ムラから離れた場所にいるときには、何をしてもそれは私人の遊びの範疇であるから問題ではない。


「公共性」のない立場の者は何をしてもいい、

ムラにいなければ縦横のつながりがないのだから何をしても許される。

長い間、日本の農村で培われてきたモラルが崩壊し、欲望だけに突き動かされる時代がやってきたのである。


特に農村から都会に流出してきた労働者たちにその意識は顕著で、

街は金を稼ぐだけの場所になり、隣人関係や地元意識は忘れ去られてしまう。

土地や仕事に愛着を持てない人間たちが国家という家の頂点である天皇に対して敬意を払うわけがない。

その行末に待っているのは家族国家論の崩壊である。


「ムラ」意識の崩壊はこうして家族国家論の矛盾までつながってしまう。

いや、太平洋戦争の敗北で天皇すらその象徴の権威を薄めてしまったのだから、残っているのは自己中心主義だけである。

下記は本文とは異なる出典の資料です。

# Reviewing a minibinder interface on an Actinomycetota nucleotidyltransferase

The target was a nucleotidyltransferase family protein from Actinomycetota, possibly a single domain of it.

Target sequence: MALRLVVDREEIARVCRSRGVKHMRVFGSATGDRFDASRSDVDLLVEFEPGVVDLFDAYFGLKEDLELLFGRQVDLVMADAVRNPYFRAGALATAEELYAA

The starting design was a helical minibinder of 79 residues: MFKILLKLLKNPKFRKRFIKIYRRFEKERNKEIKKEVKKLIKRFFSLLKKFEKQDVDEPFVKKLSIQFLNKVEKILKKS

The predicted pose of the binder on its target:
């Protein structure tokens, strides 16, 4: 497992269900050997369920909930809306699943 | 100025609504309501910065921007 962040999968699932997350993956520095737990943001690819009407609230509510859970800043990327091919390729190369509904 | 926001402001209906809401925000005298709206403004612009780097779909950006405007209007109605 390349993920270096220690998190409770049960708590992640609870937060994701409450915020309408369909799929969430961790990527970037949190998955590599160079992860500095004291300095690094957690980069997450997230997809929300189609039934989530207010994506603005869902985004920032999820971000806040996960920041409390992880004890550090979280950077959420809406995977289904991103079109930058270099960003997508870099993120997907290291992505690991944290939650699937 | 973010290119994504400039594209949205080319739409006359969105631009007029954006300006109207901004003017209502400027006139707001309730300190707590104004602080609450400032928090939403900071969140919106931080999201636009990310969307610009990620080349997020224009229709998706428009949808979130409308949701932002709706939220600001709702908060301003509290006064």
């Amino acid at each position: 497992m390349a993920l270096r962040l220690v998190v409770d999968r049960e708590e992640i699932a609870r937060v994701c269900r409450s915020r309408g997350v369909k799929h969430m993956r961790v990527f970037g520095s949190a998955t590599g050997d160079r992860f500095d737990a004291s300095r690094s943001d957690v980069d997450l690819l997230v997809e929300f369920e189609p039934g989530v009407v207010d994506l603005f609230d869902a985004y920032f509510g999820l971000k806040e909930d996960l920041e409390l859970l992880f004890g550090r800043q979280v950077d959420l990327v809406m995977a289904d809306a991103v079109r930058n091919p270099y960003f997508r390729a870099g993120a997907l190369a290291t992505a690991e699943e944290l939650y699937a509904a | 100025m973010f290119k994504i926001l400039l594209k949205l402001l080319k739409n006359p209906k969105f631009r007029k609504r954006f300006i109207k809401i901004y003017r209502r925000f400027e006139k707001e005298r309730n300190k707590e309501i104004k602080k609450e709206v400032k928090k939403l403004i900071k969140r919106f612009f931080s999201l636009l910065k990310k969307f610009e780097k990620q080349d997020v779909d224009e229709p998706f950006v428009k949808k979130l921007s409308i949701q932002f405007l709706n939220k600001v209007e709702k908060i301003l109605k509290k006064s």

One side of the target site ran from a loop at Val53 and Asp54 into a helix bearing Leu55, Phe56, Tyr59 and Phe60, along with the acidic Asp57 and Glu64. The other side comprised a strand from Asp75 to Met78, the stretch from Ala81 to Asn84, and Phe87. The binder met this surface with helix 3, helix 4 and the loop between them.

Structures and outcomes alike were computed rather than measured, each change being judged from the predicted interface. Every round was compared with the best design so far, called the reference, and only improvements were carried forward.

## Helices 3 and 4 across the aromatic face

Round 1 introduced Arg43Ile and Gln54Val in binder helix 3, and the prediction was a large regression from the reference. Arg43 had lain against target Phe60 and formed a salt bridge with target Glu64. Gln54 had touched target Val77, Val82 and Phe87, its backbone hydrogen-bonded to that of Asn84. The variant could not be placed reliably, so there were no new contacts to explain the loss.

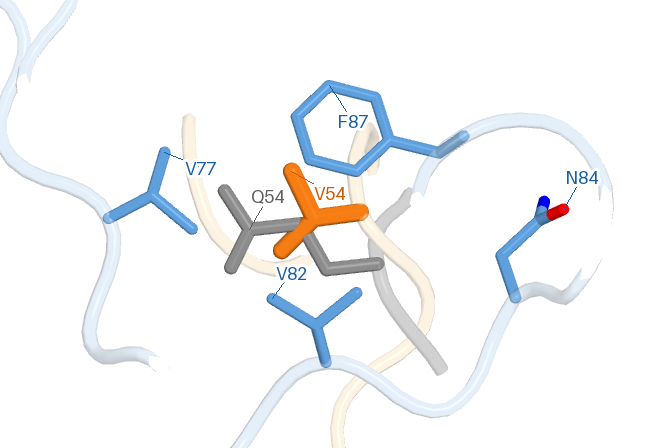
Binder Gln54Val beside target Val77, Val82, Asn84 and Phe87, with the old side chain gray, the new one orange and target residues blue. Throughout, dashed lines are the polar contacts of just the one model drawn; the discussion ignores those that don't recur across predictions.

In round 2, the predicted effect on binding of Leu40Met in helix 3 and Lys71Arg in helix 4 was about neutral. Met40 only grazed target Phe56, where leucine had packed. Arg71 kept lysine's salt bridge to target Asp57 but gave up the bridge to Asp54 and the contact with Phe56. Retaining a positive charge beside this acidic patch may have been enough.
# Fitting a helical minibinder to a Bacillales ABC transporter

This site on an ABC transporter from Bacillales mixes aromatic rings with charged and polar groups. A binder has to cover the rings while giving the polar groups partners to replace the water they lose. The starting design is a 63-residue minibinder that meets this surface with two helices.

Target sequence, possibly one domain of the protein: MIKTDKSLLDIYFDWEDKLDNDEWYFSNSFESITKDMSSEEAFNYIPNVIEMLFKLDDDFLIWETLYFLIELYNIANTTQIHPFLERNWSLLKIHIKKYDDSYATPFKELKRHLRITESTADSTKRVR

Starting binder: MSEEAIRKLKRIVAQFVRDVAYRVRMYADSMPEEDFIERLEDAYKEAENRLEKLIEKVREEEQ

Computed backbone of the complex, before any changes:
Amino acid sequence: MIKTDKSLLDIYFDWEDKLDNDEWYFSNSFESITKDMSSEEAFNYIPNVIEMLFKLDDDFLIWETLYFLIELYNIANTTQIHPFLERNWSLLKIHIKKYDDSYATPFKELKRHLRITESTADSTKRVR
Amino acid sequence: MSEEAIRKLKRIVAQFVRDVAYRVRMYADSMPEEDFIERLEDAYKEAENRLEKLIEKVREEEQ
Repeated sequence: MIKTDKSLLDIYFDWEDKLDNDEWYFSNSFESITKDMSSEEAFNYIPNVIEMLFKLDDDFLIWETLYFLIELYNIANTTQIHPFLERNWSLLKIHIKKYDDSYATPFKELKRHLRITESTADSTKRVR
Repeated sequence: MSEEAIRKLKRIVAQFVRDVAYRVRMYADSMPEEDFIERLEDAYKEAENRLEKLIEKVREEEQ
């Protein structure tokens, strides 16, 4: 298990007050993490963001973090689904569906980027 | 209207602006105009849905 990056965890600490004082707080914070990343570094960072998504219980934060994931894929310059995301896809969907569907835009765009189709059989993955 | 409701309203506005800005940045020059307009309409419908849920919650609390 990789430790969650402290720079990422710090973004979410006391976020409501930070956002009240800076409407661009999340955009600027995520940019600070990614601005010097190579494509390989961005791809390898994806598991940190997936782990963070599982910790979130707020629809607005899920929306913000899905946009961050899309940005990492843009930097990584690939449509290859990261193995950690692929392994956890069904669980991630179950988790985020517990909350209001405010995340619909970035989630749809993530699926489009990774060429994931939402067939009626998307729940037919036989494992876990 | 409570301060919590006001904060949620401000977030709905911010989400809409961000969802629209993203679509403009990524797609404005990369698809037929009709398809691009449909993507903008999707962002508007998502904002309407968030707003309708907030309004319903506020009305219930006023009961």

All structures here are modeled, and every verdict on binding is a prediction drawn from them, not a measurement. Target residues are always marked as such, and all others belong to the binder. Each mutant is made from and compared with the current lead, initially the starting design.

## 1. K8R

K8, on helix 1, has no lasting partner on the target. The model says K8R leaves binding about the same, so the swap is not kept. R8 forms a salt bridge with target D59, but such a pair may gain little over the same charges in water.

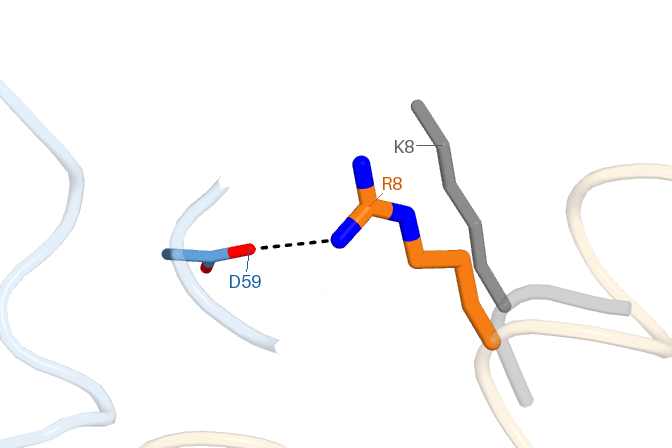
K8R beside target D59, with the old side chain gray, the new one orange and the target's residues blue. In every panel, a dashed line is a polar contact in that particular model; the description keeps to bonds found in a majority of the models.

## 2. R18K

会社や近所でお互いを思いやる気持ちを持つのではなく、

自分にとって利益のある人とだけつながっておけばよい、という身勝手な意識が生まれてしまう。


官僚や公共機関が上から見下す視点のものだけを「公共性」と呼ぶのではない。

同業社内や同グループ内だけにはびこる仲間内だけの「ムラ」社会でもなく、

本来は誰でも自由にみんなの利益になることに取り込む姿勢そのものが「公共政策」と呼ばれるものなのである。

民間の中にこそ「公共性」があって然るべきである。


官僚独占による公共のイメージを捨てて、オープンな場所で大勢が意見を出し合って物事を決めるとき、

そこに本来の「公共性」は存在するのである。

その意味ではインターネット上の掲示板に書かれた無名の意見には本来の「公共性」があると言うこともできる。


そうして市民が議論を交わしてルールを決めることが本来の民主主義であり、政治の原点であるのだ。

「公共性」の誤ったイメージを拭うためには市民の意識が変わらないといけない。


行政の立場から見る「公共性」と、民間の立場での「公共性」は自然に違ってくることだろう。

政府見解や裁判所の判例にばかり根拠を頼るのは日本政治文化として

今も残りがちではあるが、自分たちの意見を主張することが本当の「公共性」を作り上げることにつながるのだ。